I'm learning about Hamiltonian mechanics and it is quite interesting. However I'm trying to understand how to see how quickly a path in phase space gets traversed. How do you read from a phase space diagram the period or the speed of which a particle travels this phase space path? For example a pendulum:
You need to find a pair of generalized variable $q$ and its time derivative $\dot{q}$ (or, if you are using 100% Hamiltonian formalism, the generalized momentum associated $p$ to retrieve $\dot{q}$).
Then take a line in the phase-space passing through the point you wish as the initial point of the trajectory, namely the initial conditions of the system $q_k^0$, $\dot{q}_k^0$. This can be written in a parametric form as a function of a parameter $s$
$q_i = Q_i(s;q_k^0, \dot{q}_k^0)$
$\dot{q_i} = \dot{Q_i}(s;q_k^0, \dot{q}_k^0)$
Remembering that $\dot{q} = \dfrac{d q}{dt}$, with a change of variable $s(t)$, it's possible to write
$\dot{q}_i(s) = \dfrac{d q_i}{dt}(s) = \dfrac{d q_i}{d s} \dfrac{d s}{d t} = q_i'(s) \dfrac{ds}{dt}$,
and rearranging separating the variables
$dt = \dfrac{q'_i(s)}{\dot{q}_i(s)}ds$,
and eventually integrating along the path from the initial point identified by the value of the parameter $s = s_0$ and time $t = t_0$ (related by the change of variable $s_0 = s(t_0)$), to the final point identified by the value $s = s_1$ and time $t = t_1$,
$\Delta t = t_1 - t_0 = \displaystyle \int_{t_0}^{t_1} dt = \int_{s_0}^{s_1} \dfrac{q'_i(s)}{\dot{q}_i(s)}ds$.
Example - small amplitude oscillation of a pendulum.

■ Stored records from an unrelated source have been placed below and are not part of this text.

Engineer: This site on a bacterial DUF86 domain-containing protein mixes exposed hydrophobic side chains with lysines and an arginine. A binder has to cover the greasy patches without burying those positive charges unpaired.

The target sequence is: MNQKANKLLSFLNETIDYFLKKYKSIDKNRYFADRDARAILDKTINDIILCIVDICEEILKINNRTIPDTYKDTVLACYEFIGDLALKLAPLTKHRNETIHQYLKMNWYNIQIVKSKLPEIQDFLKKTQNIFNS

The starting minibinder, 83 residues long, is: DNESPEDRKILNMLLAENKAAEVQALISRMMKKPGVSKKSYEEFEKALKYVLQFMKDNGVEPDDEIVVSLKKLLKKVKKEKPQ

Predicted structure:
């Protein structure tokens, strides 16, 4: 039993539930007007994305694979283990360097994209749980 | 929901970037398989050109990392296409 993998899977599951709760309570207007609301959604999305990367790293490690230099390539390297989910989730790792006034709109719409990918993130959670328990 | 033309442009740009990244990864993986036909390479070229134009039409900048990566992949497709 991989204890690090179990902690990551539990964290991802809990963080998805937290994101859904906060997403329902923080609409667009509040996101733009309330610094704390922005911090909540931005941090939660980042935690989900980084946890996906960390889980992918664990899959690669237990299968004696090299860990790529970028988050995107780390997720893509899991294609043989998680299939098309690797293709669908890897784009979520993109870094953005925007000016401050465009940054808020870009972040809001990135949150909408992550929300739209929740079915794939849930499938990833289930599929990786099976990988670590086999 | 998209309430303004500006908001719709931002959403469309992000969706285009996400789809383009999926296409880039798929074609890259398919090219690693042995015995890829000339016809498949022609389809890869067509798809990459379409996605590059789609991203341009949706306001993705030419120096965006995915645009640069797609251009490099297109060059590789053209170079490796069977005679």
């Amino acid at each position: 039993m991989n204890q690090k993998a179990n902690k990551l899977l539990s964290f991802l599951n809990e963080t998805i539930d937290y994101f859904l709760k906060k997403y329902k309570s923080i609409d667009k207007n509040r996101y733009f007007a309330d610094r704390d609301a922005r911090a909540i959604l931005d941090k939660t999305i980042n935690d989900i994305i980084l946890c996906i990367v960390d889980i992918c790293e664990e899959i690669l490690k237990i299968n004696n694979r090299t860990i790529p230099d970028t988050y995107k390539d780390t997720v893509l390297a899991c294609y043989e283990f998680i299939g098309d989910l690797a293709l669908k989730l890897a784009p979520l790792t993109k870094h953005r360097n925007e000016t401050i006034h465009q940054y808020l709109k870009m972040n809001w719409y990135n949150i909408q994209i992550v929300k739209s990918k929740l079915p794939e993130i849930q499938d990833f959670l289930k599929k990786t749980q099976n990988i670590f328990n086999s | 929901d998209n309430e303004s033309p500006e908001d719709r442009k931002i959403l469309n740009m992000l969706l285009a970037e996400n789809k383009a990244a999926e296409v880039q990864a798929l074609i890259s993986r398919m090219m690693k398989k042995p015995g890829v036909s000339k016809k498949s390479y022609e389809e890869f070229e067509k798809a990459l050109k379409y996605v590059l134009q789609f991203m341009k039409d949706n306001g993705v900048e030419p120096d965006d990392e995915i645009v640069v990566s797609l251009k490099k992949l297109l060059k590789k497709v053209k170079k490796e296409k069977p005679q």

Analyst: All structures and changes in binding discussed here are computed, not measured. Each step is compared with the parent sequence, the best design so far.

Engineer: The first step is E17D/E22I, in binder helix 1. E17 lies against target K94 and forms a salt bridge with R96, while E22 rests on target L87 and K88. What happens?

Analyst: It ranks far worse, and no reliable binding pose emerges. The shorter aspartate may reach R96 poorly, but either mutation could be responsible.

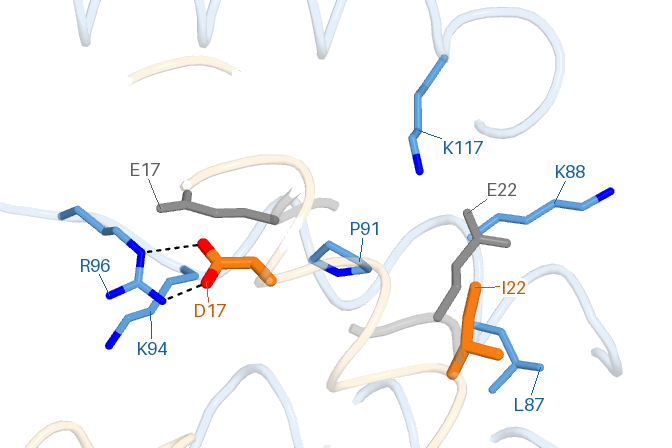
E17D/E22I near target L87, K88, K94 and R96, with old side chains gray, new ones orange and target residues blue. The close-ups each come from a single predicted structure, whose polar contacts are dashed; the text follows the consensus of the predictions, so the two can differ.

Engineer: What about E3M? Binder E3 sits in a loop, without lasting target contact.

Let's do an example on the small amplitude oscillations of a pendulum, to find a solution analytically. We're taking a system whose phase-diagram is the one of your question, and the evolution is described by the small ellipses (in the small oscillation limit), around the origin.
The non-linear equation governing the free evolution of the system reads
$m L^2 \ddot{\theta} + m L g \sin \theta = 0$,
and the linearized equation around the stable equilibrium $\overline{\theta} = 0$ reads
$m L^2 \ddot{\theta} + m L g \theta = 0$$\qquad \rightarrow \qquad$ $\ddot{\theta} + \dfrac{g}{L} \theta = 0$$\qquad \rightarrow \qquad$ $\ddot{\theta} + \Omega \theta = 0$,
being $T = \dfrac{2 \pi}{\Omega}$ the period of the oscillation. Now we can choose $q = \theta$ and define $\dot{q} = \omega$ as the generalized coordinate and its time derivative, and write the second-order ODE as a system of 2 first-order ODEs, namely
$\left\{ \begin{array} \\ \dot{\theta} = \omega \\ \dot{\omega} = -\Omega^2 \theta \end{array}\right.$
Now, we have to eliminate time, as an example multiplying the two equations together, to get
$0 = \omega \dot \omega + \Omega^2 \theta \dot{\theta} = \dfrac{d}{dt} \left(\dfrac{1}{2}\omega^2 + \Omega^2 \dfrac{1}{2} \theta^2 \right)$,
that tell us that the content of the parentheses is a constant of the motion (its the mechanical energy here), and thus we can write
$2E = \omega^2 + \Omega^2 \theta^2 = \dot{q}^2 + \Omega^2 q^2$.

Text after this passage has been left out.